The origin of BCs of the cardiac valves is still unknown. The first hypotheses were formulated in the early 1900’ by Bayne-Jones, studying the blood vessels of the heart valves67. Large studies on hearts of dogs and mainly cows and calves obtained from slaughter houses, have demonstrated the presence of valvular BCs in almost 20% of hearts; the results of histological and ultrastructural evaluations support the hypothesis that BCs most likely derive from dilatation of the thin-walled valvular arteries due to the mechanical stresses induced by the pressure gradient when the atrio-ventricular valves are closed with consequent cyst formation68,69. This theory, however, does not explain the occurrence of BCs in low pressure structures such as the pulmonary valve55. Furthermore, it is not clear whether what observed in animal studies can be also be completely applied to human beings. According to Tsutsui et al., BCs could derive by blood trapped in valvular crevices or microscopic invaginations during development13; this might explain the finding of BCs in children but not BCs in adults with previously normal echocardiograms. Other consider BCs to derive from valvular hematomas24, or being secondary to endocardial inflammation; accordingly, the few cases observed following previous open heart surgery might indicate an additional risk factor of cardiac surgery in the development of BCs, although this most likely is just an occasional association22.

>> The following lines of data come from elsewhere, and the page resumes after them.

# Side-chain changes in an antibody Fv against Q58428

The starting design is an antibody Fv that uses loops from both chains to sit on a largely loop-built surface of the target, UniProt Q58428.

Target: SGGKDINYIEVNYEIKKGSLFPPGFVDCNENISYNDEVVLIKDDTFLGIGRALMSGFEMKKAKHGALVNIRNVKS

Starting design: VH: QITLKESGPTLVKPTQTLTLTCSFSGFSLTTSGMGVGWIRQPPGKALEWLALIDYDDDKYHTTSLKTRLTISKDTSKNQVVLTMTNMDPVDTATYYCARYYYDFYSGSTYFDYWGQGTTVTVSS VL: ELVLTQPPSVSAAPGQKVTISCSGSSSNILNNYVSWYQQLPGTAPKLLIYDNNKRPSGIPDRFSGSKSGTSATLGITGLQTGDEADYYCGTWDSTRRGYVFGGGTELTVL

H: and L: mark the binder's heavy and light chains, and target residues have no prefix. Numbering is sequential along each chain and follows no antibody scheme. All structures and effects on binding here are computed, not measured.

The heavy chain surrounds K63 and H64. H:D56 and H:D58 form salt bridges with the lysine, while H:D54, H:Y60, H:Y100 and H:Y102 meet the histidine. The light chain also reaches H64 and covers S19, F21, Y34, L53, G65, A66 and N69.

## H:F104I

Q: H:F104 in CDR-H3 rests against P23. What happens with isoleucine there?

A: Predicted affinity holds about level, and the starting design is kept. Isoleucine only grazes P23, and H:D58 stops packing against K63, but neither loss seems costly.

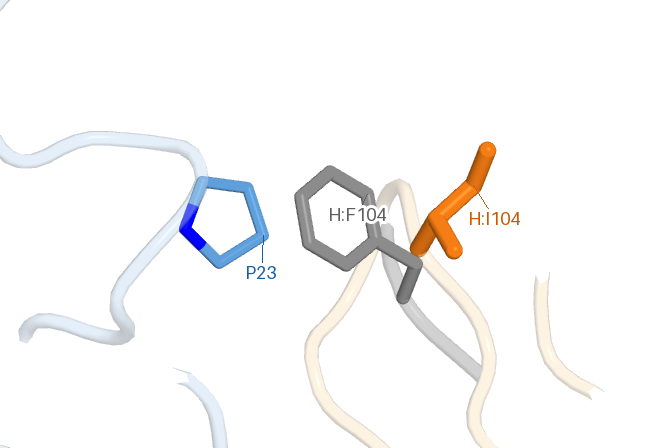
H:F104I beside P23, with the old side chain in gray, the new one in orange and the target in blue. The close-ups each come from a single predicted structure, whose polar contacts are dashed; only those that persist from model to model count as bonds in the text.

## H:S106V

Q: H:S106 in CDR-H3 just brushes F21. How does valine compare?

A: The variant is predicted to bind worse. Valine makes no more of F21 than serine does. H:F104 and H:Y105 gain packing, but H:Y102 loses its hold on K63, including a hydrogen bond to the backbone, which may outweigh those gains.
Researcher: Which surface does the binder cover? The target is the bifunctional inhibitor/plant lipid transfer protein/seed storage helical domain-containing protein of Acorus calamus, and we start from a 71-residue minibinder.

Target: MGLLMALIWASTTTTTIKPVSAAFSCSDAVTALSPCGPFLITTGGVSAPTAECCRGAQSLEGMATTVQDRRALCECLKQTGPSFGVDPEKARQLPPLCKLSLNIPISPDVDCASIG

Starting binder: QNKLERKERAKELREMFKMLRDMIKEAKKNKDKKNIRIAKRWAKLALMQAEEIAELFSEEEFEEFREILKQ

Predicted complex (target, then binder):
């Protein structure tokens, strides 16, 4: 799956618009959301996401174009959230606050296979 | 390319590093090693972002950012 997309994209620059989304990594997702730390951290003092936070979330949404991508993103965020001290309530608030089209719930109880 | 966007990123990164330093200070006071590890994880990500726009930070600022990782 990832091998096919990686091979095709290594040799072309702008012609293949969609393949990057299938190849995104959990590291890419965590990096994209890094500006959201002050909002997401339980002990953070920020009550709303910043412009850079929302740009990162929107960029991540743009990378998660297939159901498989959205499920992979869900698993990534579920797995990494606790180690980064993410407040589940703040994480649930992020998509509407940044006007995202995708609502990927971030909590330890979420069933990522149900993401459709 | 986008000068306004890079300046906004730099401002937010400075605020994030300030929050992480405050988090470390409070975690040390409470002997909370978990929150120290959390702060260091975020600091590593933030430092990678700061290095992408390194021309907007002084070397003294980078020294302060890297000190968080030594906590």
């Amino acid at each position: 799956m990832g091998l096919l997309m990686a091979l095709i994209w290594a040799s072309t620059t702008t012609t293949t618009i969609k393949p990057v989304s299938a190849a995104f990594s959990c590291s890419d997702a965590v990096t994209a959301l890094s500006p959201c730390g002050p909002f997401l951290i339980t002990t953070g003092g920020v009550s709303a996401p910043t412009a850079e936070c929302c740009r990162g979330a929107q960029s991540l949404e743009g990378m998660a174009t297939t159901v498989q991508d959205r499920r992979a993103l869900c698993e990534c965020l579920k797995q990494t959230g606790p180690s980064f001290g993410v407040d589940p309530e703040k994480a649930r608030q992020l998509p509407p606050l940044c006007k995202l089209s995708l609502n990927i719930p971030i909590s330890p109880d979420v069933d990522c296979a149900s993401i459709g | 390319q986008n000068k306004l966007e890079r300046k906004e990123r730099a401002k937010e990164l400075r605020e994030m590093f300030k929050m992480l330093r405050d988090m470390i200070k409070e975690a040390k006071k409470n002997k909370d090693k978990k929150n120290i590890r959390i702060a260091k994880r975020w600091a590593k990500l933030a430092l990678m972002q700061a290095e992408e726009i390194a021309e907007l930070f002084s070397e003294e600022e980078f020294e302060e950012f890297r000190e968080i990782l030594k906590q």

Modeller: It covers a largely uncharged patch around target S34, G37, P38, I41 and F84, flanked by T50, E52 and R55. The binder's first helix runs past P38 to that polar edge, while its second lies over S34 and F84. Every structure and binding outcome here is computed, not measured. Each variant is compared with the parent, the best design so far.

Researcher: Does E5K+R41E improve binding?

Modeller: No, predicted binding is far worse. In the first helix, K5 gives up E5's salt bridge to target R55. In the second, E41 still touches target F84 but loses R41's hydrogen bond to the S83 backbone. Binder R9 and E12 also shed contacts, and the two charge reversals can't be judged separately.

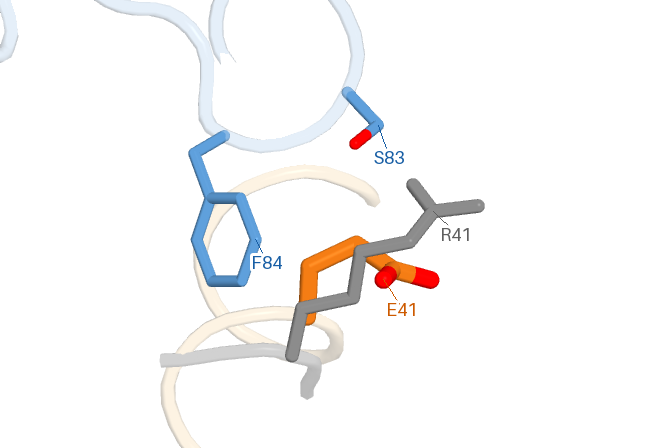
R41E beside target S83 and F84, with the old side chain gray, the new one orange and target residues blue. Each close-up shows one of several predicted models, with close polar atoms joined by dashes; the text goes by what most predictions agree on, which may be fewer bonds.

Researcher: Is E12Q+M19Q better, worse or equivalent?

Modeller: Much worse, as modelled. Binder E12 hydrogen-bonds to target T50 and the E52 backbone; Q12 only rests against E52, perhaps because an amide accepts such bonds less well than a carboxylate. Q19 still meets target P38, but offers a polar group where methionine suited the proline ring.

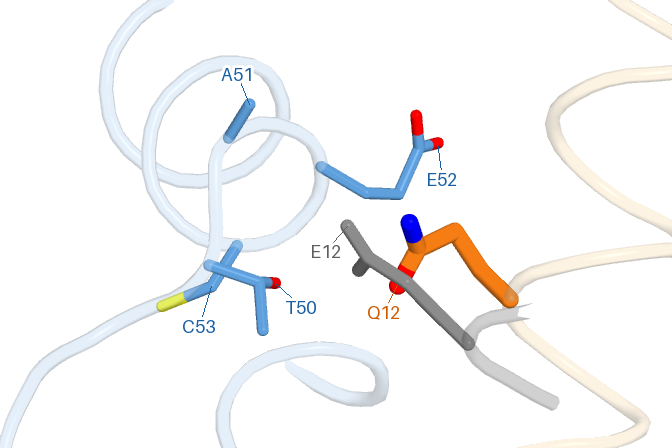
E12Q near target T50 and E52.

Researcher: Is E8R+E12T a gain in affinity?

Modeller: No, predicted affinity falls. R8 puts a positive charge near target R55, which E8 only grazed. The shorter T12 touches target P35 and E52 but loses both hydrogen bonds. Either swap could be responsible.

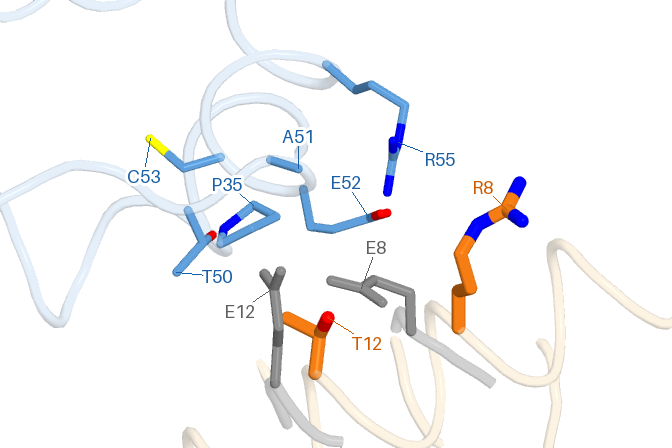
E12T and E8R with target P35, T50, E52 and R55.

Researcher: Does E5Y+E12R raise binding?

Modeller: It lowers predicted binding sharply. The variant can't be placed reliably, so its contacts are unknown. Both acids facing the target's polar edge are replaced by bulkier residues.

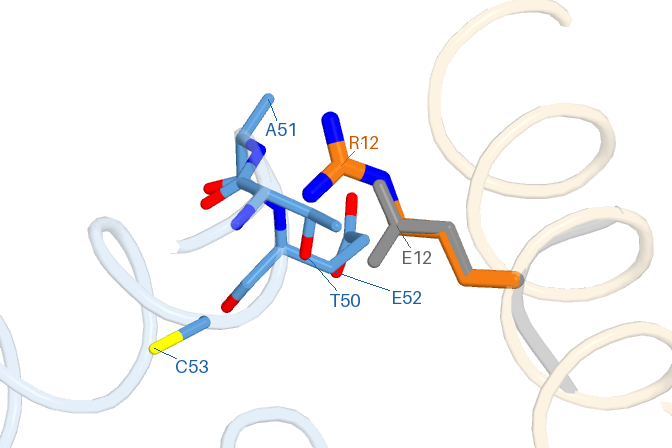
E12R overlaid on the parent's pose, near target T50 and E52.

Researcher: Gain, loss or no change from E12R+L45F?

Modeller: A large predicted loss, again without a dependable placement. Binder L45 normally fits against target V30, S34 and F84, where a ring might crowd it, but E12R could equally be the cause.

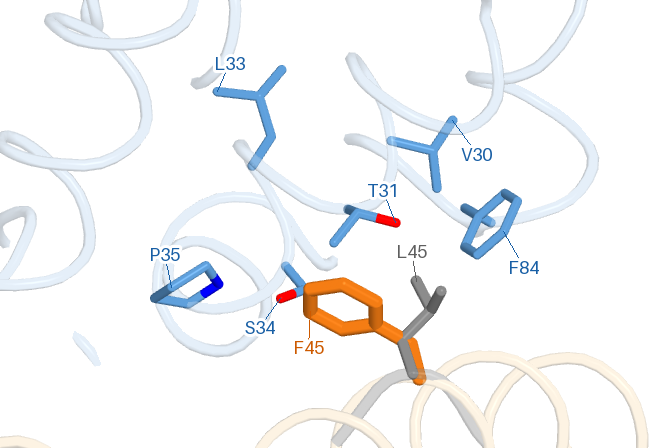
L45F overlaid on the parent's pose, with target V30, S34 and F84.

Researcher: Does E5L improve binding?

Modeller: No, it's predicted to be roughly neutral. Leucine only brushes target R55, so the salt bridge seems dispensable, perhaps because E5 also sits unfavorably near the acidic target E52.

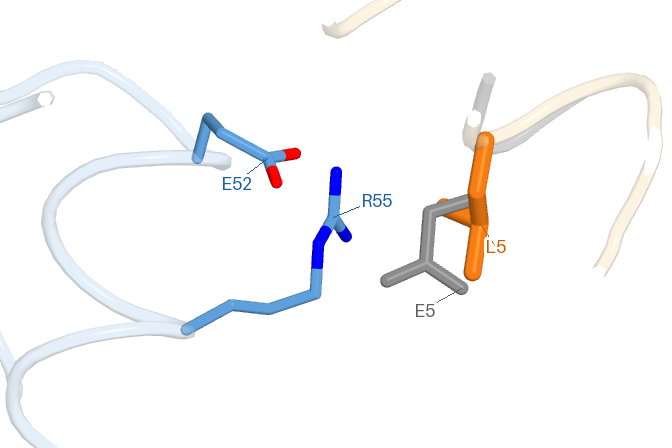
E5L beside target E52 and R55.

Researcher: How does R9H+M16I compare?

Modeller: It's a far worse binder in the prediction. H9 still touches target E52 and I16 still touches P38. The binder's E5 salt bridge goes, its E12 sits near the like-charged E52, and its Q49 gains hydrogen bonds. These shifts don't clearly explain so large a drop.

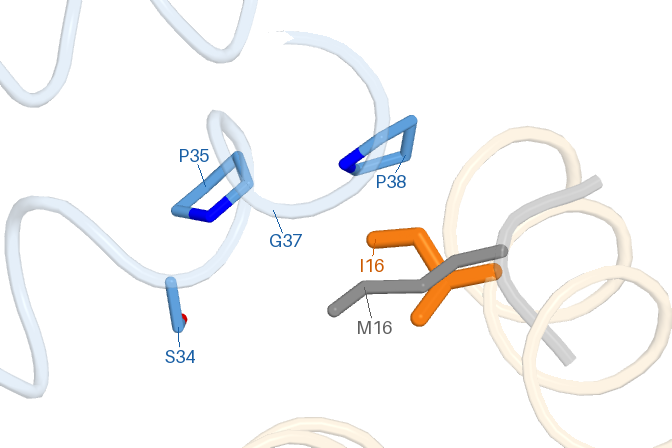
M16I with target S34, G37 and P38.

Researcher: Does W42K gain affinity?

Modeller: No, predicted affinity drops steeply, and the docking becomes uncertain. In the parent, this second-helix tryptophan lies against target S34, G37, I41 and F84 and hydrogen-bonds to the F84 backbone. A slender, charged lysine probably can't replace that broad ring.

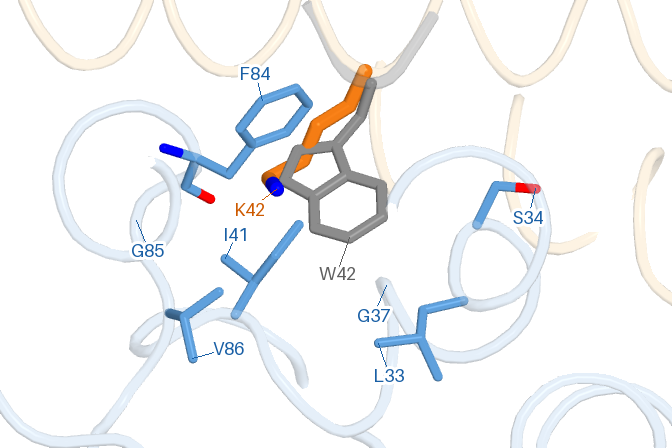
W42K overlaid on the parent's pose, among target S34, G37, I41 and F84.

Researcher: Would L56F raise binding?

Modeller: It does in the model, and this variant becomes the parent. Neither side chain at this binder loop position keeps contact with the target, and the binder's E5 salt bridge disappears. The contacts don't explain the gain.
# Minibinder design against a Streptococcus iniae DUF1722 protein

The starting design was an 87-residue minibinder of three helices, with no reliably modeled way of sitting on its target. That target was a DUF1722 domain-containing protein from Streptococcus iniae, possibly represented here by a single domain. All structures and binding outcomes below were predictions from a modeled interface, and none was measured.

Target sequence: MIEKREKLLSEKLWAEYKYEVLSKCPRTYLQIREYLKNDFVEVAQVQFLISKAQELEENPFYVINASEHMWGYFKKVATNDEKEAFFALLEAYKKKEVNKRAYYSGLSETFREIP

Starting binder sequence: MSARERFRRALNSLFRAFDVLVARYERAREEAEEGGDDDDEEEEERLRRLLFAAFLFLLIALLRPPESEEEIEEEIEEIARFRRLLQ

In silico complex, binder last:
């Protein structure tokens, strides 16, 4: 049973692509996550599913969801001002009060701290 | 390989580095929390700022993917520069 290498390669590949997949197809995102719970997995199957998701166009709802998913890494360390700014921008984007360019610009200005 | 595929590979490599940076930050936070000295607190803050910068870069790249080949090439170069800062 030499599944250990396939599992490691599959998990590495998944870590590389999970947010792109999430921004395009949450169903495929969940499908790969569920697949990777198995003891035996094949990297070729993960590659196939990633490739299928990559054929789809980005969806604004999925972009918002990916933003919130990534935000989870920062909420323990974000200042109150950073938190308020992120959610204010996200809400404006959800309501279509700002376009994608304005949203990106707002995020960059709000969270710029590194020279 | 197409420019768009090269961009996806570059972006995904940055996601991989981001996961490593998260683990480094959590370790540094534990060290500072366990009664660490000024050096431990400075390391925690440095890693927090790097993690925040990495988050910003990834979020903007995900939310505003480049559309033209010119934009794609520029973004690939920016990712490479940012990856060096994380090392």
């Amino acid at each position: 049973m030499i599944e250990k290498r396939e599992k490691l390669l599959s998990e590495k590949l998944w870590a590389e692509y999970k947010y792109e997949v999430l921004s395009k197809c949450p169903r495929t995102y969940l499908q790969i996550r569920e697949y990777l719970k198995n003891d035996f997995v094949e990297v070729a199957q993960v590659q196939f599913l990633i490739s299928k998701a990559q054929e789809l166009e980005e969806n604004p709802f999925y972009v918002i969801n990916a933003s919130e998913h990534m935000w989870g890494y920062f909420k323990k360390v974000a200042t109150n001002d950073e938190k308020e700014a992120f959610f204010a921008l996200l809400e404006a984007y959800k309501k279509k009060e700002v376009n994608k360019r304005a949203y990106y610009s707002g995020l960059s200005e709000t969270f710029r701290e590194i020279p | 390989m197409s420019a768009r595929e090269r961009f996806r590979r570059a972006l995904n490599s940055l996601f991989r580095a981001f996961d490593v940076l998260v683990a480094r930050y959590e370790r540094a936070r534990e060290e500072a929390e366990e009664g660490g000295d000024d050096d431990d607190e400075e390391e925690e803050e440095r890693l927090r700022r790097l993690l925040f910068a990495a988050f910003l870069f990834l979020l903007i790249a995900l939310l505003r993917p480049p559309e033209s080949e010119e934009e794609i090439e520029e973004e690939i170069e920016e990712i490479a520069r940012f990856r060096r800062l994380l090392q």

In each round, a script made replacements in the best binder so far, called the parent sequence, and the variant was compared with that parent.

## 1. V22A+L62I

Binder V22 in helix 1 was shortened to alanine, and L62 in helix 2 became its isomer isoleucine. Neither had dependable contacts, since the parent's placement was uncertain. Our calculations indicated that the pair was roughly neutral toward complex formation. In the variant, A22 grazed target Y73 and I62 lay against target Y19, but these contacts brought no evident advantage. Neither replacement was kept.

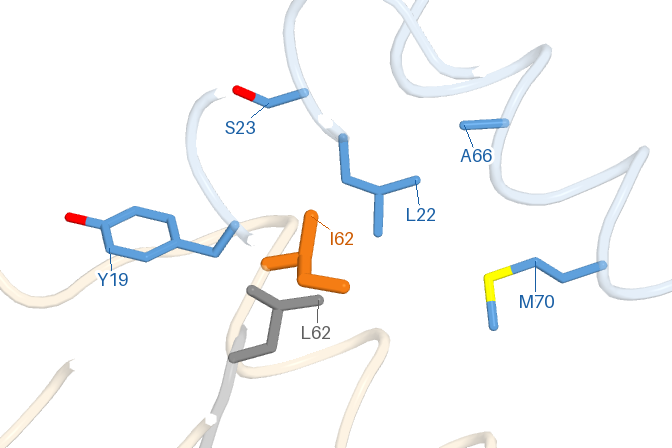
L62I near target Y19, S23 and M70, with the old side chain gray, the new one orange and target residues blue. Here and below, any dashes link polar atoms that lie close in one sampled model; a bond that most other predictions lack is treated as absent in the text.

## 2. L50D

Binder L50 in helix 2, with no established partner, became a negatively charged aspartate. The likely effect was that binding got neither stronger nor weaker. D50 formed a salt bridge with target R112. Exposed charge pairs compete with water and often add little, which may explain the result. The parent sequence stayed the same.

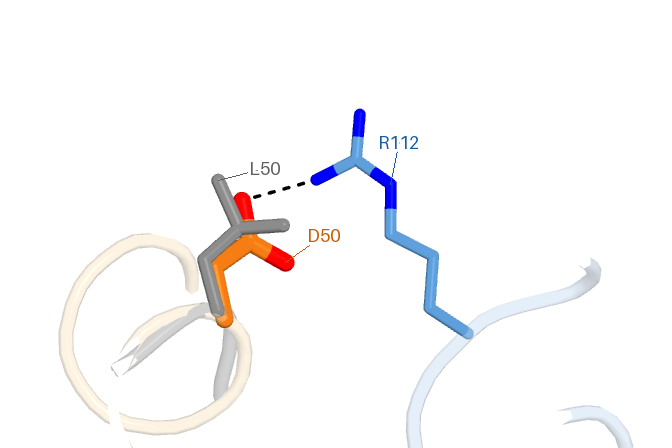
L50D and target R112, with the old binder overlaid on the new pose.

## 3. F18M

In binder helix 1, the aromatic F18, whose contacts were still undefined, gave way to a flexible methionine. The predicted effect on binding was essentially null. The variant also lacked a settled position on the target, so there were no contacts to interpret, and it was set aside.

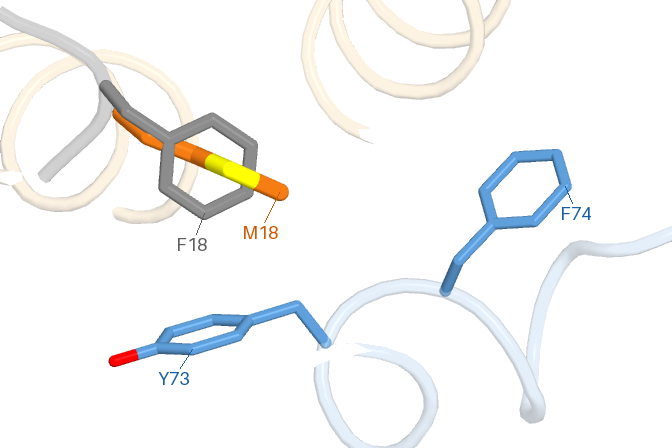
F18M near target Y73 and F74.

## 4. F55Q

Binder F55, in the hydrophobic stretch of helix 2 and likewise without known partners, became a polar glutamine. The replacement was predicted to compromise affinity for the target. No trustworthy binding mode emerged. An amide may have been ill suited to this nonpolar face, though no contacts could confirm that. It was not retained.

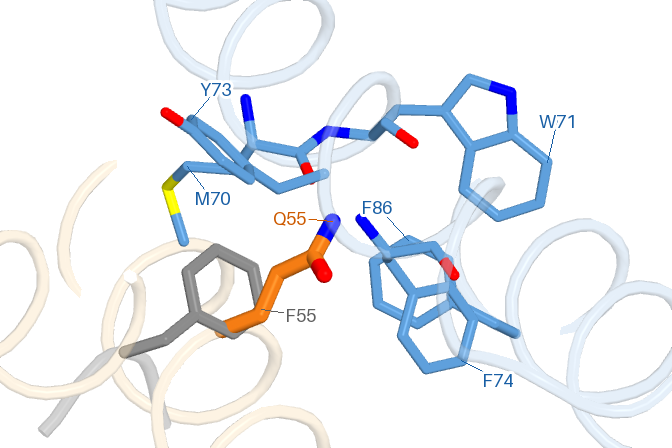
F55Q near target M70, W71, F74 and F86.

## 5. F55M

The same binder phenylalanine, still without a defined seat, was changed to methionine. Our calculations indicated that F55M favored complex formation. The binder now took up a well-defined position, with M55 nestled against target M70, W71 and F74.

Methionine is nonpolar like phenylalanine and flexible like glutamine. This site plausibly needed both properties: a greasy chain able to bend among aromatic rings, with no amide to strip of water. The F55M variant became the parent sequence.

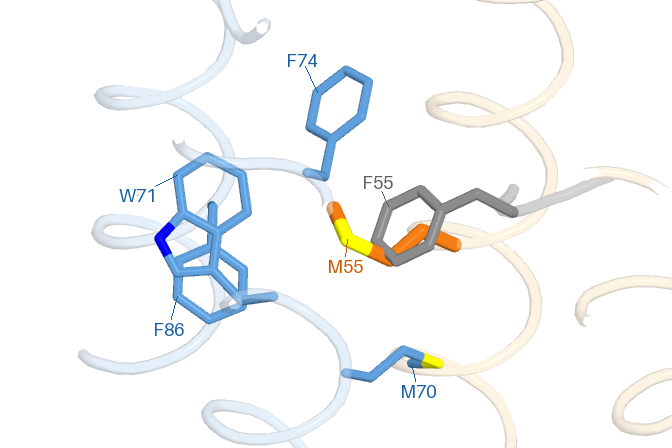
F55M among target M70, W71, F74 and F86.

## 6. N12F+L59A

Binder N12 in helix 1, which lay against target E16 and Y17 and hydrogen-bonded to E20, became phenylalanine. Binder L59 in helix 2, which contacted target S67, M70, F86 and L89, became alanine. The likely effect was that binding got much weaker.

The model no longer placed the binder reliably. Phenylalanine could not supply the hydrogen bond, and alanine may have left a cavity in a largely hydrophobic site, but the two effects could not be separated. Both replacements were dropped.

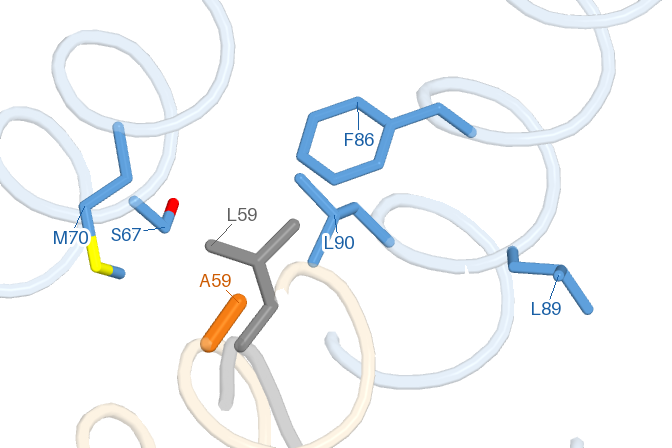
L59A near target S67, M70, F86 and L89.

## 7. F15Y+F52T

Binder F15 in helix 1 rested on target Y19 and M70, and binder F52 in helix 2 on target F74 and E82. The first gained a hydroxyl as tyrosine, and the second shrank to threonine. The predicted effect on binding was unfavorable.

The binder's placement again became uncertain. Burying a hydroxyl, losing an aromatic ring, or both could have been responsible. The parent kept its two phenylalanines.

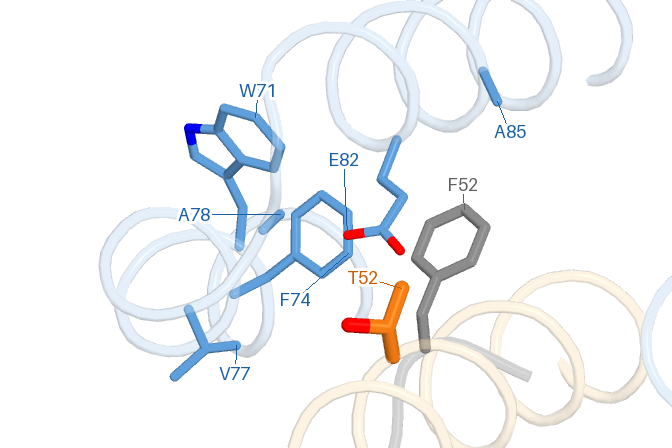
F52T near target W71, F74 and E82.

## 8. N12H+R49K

This review has some limitations. Since we have excluded from our analysis cases possibly contained in specific textbooks or pathological reviews and those with an uncertain diagnosis, the number of MV BCs may be underestimated. Even if the American Academy of Pediatrics has identified the upper age limit as 21 years for pediatric patients70, we arbitrarily considered 18 years as the lowest age for this review; elevating this limit would have further reduced the number of recognizable cases. Although some of the data which could be obtained from single cases were not complete, this review provides enough evidences to assess the clinical presentation, diagnostic modalities and management of patients with a cardiac valve BC found in adult patients.
In conclusion, BCs are rarely found in patients ≥18 years of age and predominantly affect the MV. Although in most cases they represent an incidental finding, sometimes they are heralded by serious acute complications such as syncope and stroke. For such reason surgical removal, which is a low-risk procedure and can be performed with minimally invasive techniques, should be advisable for BCs of the MV, even if of small size; on the other hand, BCs in the right heart may be treated conservatively unless they cause TV regurgitation or obstruction to blood flow. The origin of valvular BCs is still quite uncertain but since their histological benign nature is well known further studies on pathogenesis would have only a speculative interest. It is likely that the current widespread use of multimodality imaging will increase the number of intracardiac BC detected and hopefully the present review will help to improve management of such patients.